Chinese Tax on securities raised to 0.3%
Shanghai stocks are trading lower today after the announcement that the stamp duty on securities transactions will be raised from 0.1% to 0.3%. The Finance Ministry justified the increase as necessary to ‘promote the healthy development of the securities market’. The domestic share market has more than doubled in value in the last twelve months, and 22 million share accounts have been opened by domestic investors this year alone.Charlie Awdry, manager of the Gartmore China Opportunities Fund, sees this as a small move, part of the government’s broader desire to regulate the domestic share market, and temper retail investors’ enthusiasm. Measures designed to calm the market include the issuing of risk warning memoranda on the dangers of trading on non-fundamental factors, and a 27 basis point increase in the one-year lending rate, made earlier this month. The amount that qualified domestic investors (QDIIs) can invest in equities outside China has also been increased.

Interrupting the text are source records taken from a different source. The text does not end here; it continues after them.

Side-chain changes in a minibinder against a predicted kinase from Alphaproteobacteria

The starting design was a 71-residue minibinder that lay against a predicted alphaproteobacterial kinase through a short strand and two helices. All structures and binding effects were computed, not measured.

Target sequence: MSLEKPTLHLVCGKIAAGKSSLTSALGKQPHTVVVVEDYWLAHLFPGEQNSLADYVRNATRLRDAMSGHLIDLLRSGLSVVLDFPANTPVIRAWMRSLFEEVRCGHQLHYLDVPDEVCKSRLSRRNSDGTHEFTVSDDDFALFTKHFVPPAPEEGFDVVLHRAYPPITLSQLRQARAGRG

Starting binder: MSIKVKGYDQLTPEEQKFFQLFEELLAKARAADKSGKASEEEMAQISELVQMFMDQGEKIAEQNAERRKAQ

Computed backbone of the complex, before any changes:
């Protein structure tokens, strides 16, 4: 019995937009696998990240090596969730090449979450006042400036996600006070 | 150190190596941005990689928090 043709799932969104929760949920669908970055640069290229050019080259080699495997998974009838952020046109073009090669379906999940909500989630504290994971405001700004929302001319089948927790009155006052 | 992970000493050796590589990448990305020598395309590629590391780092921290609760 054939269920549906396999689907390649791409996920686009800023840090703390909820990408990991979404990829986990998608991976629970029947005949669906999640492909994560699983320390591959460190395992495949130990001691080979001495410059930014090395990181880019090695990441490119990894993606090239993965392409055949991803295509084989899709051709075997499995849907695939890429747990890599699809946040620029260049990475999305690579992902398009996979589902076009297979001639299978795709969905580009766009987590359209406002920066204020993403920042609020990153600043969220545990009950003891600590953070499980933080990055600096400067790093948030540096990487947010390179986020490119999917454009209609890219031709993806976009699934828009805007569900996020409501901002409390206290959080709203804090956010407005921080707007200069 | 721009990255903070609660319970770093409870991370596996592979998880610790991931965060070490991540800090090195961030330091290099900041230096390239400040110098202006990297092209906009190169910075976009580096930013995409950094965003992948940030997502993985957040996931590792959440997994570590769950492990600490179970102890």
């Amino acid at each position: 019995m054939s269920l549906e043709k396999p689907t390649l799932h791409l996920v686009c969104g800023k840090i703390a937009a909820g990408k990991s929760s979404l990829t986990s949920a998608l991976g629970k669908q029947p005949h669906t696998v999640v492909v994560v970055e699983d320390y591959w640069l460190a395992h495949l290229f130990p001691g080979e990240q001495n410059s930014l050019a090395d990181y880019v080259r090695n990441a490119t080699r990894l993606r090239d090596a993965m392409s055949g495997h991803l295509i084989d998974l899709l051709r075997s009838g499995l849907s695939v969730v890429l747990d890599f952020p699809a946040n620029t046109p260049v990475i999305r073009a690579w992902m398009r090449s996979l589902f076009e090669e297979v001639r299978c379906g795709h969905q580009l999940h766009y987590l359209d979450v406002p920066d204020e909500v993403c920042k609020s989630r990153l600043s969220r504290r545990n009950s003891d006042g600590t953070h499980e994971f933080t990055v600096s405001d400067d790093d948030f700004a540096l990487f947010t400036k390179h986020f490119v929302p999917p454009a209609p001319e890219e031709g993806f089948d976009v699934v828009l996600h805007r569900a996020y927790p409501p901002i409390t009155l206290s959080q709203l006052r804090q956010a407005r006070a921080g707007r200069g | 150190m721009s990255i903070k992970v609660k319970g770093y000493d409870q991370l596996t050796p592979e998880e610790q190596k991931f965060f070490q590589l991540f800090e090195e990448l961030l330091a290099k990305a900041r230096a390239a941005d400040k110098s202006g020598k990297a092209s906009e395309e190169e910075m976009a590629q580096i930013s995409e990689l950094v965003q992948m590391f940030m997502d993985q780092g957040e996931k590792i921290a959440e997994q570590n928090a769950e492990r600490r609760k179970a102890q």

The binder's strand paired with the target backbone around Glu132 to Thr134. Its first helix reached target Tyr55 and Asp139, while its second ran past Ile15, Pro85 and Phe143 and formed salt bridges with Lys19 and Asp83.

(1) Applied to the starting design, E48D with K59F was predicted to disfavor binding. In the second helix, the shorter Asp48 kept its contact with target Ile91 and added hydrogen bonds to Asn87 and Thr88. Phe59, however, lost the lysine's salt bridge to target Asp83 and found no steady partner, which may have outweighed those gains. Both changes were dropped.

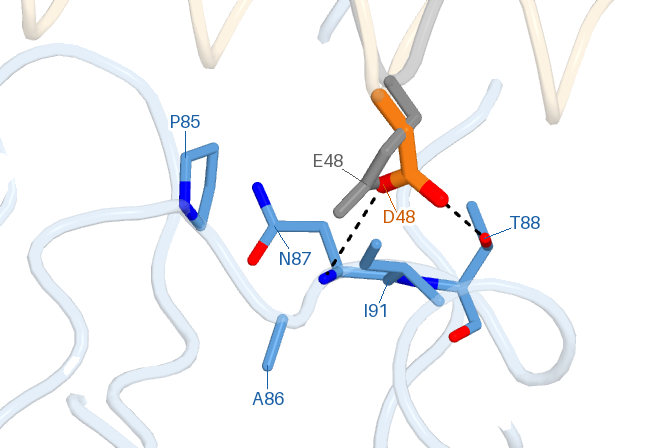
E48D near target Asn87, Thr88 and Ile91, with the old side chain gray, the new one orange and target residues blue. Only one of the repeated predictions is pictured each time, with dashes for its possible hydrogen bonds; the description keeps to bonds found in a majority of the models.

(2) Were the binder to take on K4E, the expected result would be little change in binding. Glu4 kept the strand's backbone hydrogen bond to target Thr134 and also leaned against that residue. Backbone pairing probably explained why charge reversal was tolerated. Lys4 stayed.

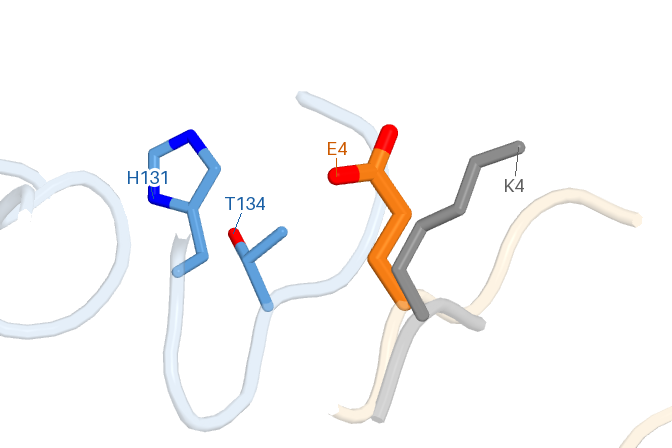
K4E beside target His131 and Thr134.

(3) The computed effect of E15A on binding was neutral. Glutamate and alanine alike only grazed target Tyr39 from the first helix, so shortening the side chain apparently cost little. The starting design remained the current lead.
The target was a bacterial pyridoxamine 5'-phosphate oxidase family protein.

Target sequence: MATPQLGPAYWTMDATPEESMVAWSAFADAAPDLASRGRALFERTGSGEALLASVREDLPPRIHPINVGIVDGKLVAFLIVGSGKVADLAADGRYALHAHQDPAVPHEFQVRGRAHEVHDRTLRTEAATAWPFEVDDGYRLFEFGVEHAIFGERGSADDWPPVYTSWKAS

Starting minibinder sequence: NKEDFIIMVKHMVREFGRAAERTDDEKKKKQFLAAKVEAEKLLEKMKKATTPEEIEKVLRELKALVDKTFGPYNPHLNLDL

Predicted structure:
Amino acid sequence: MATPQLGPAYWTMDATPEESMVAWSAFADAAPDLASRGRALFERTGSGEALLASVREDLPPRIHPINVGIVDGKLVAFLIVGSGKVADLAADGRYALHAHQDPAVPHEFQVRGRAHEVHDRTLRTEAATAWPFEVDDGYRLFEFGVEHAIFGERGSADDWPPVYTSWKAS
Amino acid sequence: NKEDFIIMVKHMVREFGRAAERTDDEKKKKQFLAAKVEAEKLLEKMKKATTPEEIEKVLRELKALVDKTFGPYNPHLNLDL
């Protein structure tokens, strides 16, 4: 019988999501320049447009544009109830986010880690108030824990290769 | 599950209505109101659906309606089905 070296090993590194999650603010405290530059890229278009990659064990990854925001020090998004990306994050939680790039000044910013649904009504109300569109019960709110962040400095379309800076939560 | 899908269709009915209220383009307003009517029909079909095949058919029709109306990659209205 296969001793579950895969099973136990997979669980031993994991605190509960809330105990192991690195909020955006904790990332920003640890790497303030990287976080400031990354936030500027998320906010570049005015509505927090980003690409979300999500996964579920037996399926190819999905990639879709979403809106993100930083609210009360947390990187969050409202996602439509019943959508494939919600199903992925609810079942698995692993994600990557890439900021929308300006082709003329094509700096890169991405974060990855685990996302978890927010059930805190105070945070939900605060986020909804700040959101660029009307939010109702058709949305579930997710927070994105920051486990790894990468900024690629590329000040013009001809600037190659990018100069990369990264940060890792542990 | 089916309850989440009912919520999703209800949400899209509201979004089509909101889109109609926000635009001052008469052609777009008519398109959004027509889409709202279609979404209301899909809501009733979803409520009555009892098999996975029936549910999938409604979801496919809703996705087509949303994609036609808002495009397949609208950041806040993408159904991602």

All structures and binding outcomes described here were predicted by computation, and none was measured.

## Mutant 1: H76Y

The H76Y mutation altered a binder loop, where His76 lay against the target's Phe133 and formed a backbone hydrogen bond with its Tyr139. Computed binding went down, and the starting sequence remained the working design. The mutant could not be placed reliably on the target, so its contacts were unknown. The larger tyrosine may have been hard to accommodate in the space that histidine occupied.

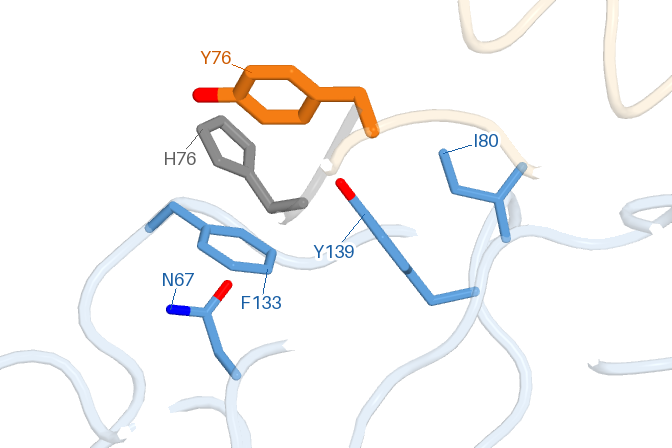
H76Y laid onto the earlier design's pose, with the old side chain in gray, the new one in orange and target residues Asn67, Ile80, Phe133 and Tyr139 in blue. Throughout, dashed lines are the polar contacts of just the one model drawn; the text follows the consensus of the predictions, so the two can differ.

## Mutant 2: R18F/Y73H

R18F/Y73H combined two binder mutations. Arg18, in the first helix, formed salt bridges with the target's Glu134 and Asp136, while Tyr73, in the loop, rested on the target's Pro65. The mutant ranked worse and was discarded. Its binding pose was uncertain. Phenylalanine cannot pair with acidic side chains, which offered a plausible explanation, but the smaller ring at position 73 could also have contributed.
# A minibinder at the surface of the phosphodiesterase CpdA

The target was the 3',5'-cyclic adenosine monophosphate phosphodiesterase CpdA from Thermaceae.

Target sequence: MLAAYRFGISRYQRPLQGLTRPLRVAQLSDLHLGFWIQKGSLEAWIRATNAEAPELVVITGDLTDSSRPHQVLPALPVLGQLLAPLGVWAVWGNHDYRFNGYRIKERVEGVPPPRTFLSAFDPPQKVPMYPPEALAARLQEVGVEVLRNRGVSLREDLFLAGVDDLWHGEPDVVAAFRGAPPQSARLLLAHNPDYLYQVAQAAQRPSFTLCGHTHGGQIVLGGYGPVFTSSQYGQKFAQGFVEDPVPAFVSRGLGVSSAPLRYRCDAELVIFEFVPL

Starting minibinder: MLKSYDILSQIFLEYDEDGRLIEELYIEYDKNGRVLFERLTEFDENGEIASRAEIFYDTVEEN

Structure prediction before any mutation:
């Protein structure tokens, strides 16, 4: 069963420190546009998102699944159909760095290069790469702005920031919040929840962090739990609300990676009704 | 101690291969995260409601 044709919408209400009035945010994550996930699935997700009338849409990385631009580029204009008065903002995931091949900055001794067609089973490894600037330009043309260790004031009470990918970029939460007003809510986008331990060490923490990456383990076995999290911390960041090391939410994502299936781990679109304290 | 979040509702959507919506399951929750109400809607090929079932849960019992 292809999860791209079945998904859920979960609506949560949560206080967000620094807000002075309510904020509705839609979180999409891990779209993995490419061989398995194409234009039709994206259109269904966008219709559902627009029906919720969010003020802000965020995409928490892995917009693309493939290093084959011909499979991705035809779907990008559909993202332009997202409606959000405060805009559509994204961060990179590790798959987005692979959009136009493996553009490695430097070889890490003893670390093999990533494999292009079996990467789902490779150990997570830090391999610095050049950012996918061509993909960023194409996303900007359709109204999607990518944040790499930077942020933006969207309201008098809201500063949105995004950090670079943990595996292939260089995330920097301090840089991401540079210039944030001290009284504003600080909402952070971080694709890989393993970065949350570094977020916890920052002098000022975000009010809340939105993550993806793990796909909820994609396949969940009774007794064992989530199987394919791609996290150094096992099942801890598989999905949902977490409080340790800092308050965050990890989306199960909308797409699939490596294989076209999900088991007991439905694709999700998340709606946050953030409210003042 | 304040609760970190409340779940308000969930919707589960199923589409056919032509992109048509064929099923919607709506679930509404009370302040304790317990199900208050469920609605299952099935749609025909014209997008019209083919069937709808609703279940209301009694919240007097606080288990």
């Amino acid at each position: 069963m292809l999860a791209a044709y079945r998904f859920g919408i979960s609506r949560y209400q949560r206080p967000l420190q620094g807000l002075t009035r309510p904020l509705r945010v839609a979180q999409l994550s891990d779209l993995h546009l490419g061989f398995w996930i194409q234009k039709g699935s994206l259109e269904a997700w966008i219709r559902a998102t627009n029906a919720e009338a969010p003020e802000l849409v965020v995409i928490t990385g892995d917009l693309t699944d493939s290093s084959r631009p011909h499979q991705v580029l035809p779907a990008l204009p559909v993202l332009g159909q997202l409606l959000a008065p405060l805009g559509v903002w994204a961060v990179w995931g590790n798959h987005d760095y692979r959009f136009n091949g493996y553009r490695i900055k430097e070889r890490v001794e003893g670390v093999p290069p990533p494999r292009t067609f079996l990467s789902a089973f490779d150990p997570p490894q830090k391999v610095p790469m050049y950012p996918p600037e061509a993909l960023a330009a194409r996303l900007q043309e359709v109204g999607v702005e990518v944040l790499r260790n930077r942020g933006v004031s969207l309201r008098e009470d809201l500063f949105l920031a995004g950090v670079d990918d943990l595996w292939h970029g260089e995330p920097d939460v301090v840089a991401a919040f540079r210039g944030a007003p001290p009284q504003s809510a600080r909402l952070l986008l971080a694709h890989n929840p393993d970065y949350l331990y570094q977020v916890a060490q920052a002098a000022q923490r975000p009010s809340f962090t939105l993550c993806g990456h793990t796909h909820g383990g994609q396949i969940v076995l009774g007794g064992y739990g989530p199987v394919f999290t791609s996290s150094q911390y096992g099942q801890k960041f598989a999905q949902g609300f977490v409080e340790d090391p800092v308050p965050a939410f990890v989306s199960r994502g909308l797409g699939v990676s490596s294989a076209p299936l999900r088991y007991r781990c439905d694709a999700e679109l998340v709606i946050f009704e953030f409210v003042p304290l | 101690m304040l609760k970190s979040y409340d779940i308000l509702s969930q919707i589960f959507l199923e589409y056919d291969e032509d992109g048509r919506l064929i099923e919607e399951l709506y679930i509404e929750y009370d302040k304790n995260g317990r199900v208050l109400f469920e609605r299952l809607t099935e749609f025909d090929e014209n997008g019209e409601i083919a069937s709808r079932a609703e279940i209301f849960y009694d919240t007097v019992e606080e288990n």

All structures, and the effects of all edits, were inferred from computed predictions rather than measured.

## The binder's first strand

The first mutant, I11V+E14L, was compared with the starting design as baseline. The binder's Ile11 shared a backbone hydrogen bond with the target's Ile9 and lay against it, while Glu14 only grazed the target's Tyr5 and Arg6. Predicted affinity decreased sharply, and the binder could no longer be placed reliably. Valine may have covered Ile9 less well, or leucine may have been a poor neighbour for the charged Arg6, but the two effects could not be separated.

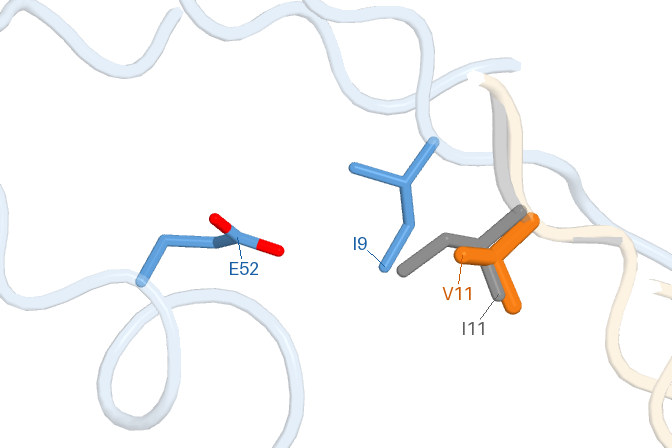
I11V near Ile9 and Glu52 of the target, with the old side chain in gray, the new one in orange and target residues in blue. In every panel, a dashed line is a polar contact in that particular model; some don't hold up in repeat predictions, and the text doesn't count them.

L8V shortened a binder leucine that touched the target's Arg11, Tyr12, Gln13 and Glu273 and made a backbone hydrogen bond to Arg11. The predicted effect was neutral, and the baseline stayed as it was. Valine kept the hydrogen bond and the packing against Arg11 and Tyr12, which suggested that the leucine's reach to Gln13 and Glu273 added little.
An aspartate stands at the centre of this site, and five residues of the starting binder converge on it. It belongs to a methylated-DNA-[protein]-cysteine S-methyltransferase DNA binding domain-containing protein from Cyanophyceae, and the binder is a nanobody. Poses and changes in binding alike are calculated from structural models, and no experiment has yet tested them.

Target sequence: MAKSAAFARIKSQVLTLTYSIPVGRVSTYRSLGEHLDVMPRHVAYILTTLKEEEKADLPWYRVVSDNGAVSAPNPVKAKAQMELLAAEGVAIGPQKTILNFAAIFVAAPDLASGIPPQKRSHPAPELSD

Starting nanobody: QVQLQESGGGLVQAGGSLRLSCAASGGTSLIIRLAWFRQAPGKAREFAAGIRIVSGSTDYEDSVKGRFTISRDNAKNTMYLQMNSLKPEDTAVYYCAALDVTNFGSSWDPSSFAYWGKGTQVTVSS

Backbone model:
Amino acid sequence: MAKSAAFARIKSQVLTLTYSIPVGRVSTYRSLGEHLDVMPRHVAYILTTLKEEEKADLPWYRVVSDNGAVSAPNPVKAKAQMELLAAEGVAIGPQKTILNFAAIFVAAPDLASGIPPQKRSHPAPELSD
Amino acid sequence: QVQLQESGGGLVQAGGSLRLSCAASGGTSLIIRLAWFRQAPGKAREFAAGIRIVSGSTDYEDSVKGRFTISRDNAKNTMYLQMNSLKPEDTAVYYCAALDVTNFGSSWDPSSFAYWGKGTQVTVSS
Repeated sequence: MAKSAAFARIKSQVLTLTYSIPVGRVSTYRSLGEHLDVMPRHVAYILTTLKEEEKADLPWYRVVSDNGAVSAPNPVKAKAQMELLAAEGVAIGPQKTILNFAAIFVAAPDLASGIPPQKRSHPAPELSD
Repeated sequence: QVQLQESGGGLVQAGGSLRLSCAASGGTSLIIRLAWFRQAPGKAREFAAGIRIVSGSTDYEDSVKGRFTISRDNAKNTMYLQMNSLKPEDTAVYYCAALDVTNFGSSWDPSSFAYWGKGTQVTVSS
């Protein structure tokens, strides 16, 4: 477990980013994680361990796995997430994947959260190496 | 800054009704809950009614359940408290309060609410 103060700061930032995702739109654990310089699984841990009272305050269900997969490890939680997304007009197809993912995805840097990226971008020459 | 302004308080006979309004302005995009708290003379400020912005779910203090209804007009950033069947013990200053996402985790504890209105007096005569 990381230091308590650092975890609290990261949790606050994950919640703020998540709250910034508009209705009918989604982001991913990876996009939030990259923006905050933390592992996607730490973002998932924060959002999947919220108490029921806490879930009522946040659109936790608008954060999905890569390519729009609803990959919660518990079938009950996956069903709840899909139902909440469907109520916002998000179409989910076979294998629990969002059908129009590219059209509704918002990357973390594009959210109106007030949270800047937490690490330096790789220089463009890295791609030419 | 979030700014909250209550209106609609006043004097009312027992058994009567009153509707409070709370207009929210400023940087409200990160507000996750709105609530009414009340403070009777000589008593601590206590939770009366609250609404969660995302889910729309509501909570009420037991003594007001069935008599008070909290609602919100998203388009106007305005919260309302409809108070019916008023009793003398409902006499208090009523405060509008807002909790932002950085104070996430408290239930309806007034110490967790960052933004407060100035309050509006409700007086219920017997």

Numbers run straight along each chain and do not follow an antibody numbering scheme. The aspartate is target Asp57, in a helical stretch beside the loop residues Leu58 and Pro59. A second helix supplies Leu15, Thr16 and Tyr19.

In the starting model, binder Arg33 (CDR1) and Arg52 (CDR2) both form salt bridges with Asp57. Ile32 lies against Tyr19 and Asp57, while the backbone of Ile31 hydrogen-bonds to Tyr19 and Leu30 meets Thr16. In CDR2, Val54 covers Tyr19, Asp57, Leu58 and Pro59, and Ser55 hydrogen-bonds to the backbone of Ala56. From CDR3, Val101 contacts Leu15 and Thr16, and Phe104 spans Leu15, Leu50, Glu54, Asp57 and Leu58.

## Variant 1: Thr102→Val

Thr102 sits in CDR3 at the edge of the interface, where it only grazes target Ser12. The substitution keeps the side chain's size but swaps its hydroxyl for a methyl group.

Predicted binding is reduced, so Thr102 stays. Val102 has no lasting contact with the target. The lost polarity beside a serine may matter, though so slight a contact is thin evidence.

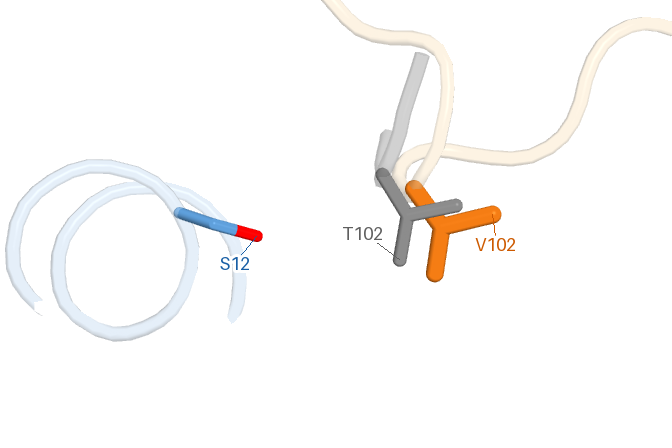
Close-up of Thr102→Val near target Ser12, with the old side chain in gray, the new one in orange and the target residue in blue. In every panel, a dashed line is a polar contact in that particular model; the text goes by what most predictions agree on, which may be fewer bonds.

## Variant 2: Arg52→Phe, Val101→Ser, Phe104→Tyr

Charlie says, “At present just over 25% of domestic financial wealth is held in shares, a low figure compared with the regional average. We do not believe that the share price realignment will derail the economy, which expanded at 11.4% in the first quarter. Poor quality of the stocks caught up in the most recent market rally indicates a frothy market.”
The Gartmore China Opportunities Fund is currently rated as the top performing Fund over 1, 3 and 5 years among its peers. The majority of its exposure is via the Hong Kong-based ‘H’ share market, and other cheaper markets. It has no direct exposure to the highly valued Shanghai ‘A’ share market, now trading at 31 times forward earnings.